If a line in the entries contains the word "McjB", list it.

◆ **SOURCE MATERIAL**:
_____

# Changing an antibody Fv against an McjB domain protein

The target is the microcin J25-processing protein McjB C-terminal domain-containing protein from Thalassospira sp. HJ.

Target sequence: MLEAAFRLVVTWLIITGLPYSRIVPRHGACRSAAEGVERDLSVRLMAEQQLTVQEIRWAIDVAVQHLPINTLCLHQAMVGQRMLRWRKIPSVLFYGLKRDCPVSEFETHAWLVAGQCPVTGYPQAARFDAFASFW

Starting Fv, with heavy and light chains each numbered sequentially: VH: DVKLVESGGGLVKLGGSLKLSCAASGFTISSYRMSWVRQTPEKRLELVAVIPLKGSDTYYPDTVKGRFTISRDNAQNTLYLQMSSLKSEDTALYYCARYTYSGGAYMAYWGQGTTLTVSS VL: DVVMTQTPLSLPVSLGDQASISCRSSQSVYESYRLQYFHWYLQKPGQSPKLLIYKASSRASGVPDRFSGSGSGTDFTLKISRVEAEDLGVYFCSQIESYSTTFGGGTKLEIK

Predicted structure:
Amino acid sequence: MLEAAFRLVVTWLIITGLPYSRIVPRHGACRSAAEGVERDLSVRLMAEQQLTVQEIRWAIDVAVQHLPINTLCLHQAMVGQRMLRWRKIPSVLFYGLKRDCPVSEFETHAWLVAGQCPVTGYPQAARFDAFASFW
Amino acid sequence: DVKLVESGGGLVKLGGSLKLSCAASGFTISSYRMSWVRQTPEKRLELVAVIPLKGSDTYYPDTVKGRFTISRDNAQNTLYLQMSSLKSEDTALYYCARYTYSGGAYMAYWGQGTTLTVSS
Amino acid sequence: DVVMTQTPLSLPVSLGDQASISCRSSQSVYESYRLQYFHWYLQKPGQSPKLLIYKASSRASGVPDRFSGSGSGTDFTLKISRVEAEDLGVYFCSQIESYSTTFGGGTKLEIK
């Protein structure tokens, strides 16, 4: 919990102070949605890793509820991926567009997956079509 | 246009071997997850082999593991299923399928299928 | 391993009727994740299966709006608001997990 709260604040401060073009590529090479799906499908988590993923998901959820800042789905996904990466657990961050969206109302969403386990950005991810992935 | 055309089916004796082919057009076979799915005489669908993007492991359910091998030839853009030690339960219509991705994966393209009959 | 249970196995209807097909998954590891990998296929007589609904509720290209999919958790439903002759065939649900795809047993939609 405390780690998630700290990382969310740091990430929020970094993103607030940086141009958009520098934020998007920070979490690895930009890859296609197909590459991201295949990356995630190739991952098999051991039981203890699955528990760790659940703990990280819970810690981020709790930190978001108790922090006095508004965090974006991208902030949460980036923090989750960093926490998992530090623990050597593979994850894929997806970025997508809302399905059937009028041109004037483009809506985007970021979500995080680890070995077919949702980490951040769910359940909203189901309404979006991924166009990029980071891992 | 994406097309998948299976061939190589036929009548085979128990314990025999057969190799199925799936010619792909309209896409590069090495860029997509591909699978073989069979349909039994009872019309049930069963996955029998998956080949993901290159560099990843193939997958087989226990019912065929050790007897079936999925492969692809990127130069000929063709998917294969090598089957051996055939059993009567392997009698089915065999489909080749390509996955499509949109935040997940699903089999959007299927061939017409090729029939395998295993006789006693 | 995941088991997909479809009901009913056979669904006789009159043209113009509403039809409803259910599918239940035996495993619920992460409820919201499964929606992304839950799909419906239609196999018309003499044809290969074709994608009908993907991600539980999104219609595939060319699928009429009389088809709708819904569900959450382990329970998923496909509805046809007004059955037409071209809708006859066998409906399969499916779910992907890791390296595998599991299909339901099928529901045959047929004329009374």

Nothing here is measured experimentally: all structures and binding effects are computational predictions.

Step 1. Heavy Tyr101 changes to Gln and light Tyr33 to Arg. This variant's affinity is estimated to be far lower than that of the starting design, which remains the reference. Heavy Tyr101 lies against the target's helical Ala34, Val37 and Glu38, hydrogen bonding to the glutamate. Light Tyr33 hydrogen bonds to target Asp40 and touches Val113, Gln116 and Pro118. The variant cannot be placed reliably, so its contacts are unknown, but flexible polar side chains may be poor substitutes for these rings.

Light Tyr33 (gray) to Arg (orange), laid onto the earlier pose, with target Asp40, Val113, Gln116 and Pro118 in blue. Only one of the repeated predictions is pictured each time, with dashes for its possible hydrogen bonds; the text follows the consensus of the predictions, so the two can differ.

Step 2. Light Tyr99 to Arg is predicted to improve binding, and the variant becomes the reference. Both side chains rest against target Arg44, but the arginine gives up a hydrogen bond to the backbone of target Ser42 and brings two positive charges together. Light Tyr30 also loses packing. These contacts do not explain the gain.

_____

◆ **TASK SOLUTION**:
# Changing an antibody Fv against an McjB domain protein
The target is the microcin J25-processing protein McjB C-terminal domain-containing protein from Thalassospira sp. HJ.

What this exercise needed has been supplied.